Member of the California State Assembly from the 25th district
- In office January 2, 1933 – January 4, 1942
- Preceded by: William B. Hornblower
- Succeeded by: Gerald P. Haggerty

Member of the California State Assembly from the 27th district
- In office January 7, 1929 – January 2, 1933
- Preceded by: Leland Richard Jacobson
- Succeeded by: B. J. Feigenbaum

Personal details
- Born: July 13, 1898 San Francisco, California
- Died: May 9, 1977 (aged 78)
- Party: Democratic
- Spouse: Lorena Mural Carley
- Children: 2

= Melvyn I. Cronin =

American politician

Melvyn I. Cronin (June 13, 1898 - May 9, 1977) was a United States politician, lawyer, and judge.

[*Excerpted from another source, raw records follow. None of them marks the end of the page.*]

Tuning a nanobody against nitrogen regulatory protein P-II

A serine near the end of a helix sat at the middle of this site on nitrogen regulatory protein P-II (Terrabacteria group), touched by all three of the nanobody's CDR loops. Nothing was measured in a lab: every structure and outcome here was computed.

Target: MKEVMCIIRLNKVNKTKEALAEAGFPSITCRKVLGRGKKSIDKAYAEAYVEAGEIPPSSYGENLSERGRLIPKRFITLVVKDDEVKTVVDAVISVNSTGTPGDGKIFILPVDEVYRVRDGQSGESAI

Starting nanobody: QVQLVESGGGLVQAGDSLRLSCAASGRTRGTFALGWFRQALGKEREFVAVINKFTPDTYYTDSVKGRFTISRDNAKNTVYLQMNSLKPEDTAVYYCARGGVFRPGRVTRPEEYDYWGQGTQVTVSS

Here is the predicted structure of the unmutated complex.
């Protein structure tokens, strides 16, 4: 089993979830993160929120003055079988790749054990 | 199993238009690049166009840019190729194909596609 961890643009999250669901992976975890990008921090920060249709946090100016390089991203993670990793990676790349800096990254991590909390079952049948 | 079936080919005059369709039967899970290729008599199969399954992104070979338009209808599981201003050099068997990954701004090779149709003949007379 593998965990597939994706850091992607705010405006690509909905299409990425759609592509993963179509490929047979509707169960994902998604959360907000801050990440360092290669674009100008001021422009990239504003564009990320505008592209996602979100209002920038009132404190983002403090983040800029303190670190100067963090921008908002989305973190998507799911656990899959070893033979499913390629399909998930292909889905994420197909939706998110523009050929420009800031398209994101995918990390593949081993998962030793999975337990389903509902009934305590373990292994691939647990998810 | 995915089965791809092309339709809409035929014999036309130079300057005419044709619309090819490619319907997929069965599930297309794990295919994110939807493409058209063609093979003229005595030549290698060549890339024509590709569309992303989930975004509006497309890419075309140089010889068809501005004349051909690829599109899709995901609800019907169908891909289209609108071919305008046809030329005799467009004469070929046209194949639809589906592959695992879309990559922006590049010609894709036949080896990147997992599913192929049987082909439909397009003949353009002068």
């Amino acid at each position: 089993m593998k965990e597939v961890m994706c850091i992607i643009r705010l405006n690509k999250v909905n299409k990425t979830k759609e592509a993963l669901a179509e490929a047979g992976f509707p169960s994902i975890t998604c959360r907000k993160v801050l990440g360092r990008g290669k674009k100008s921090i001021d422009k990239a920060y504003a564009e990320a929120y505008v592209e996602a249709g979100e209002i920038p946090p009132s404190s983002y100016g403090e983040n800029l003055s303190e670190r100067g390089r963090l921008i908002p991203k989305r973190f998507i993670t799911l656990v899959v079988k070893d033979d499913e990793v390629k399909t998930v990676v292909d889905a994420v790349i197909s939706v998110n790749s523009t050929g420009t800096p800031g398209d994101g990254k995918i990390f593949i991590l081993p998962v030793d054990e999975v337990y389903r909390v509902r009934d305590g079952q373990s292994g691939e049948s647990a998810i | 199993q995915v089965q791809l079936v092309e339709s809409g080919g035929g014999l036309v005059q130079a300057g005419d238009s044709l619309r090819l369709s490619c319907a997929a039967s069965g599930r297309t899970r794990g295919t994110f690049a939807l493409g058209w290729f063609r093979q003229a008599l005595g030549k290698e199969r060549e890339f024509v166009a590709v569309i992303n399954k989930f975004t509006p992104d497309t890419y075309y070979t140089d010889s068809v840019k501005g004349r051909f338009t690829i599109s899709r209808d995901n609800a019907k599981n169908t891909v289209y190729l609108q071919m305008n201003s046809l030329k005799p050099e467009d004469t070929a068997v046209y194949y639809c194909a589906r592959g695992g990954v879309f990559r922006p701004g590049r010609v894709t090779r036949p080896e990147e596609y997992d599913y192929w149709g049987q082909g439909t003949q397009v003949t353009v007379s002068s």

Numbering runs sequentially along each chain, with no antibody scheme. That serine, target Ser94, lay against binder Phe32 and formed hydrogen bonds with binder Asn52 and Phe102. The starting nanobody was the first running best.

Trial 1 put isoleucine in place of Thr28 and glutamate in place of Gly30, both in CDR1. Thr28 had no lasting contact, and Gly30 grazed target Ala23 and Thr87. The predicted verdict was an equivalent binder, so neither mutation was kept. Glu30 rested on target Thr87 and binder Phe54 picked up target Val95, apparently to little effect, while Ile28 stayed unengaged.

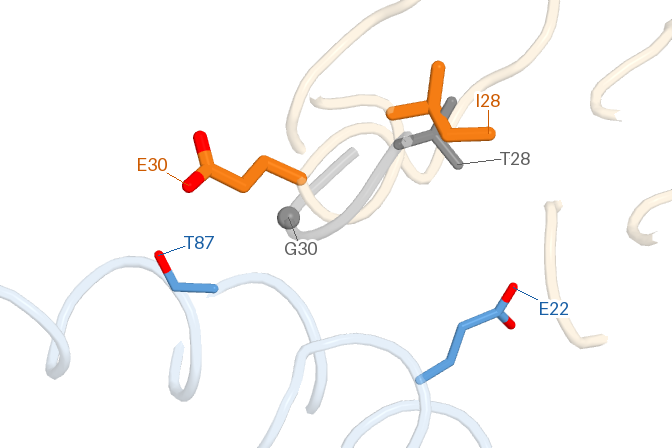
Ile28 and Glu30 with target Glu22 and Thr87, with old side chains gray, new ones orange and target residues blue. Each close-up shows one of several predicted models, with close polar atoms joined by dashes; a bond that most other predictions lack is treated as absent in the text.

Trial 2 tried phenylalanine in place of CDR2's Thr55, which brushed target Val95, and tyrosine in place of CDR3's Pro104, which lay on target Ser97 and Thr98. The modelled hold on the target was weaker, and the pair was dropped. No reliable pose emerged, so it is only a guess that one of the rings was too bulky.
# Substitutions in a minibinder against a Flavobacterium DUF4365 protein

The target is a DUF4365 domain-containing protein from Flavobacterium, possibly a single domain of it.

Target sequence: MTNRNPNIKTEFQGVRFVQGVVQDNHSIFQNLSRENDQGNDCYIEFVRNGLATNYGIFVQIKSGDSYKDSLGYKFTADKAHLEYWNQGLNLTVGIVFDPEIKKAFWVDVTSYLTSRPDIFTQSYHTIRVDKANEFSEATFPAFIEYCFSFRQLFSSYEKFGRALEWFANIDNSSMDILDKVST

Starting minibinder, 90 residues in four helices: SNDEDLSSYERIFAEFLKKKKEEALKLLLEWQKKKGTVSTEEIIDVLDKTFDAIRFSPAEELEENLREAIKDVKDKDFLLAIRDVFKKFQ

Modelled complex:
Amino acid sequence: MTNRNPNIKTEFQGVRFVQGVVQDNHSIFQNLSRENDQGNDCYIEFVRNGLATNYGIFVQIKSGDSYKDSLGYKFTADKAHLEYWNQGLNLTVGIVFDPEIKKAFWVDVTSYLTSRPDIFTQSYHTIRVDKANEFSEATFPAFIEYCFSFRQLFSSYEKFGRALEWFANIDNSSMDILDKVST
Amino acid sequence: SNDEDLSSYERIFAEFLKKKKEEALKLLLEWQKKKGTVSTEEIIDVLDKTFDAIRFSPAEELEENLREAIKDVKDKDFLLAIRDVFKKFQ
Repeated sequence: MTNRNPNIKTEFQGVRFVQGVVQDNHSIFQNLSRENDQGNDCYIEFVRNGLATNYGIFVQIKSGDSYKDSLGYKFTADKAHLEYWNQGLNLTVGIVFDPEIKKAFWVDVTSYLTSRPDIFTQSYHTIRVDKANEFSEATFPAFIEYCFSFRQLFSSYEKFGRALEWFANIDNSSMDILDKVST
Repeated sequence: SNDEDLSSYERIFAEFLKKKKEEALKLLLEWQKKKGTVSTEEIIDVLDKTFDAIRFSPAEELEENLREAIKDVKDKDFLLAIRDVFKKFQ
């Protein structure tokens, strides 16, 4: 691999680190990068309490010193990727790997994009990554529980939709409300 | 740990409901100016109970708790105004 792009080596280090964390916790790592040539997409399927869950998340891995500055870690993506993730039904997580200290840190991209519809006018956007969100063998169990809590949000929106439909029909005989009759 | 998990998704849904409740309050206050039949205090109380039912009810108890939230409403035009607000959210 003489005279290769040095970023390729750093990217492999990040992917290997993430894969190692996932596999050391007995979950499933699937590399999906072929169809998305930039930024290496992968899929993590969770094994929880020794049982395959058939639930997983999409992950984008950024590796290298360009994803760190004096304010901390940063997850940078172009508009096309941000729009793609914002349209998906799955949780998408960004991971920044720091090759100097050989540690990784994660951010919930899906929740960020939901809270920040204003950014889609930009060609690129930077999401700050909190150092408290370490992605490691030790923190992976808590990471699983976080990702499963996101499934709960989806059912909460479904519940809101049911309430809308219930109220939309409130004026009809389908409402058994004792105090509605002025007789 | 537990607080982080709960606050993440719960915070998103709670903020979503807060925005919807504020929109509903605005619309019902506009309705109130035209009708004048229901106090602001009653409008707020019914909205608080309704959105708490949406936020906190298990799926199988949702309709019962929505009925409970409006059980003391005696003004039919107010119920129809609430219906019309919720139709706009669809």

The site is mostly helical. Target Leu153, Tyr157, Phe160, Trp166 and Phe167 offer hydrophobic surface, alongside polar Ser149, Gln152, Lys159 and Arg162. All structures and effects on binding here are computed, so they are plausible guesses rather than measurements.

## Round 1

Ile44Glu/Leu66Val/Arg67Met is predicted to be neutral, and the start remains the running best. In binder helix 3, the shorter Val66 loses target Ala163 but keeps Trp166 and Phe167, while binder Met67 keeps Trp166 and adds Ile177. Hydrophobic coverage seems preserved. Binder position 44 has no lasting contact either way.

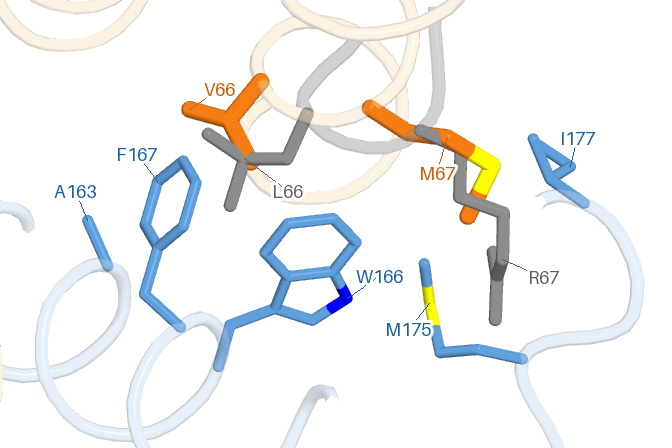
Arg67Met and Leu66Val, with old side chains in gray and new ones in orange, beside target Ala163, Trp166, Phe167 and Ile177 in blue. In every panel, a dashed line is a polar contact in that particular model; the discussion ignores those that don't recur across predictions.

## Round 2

Cronin was born in San Francisco in 1898 and worked in the city's Park and Recreation Department where as a youth he taught baseball to his cousin Joe Cronin of later Boston Red Sox fame. He graduated from St. Ignatius College, later the University of San Francisco, with a degree in law and started a partnership with controversial lawyer Vincent Hallinan. During World War I he served in the United States Army. He was later a member of the California State Assembly for the 27th and 25th district, but resigned from the California State Assembly on January 4, 1942.

From 1953 to 1977, he was a Judge of the California Superior Court, and served in San Francisco as Judge of the Juvenile Court under the Superior Court of California. He was concurrently a member of the California Judicial Council.

He died in San Francisco County in 1977.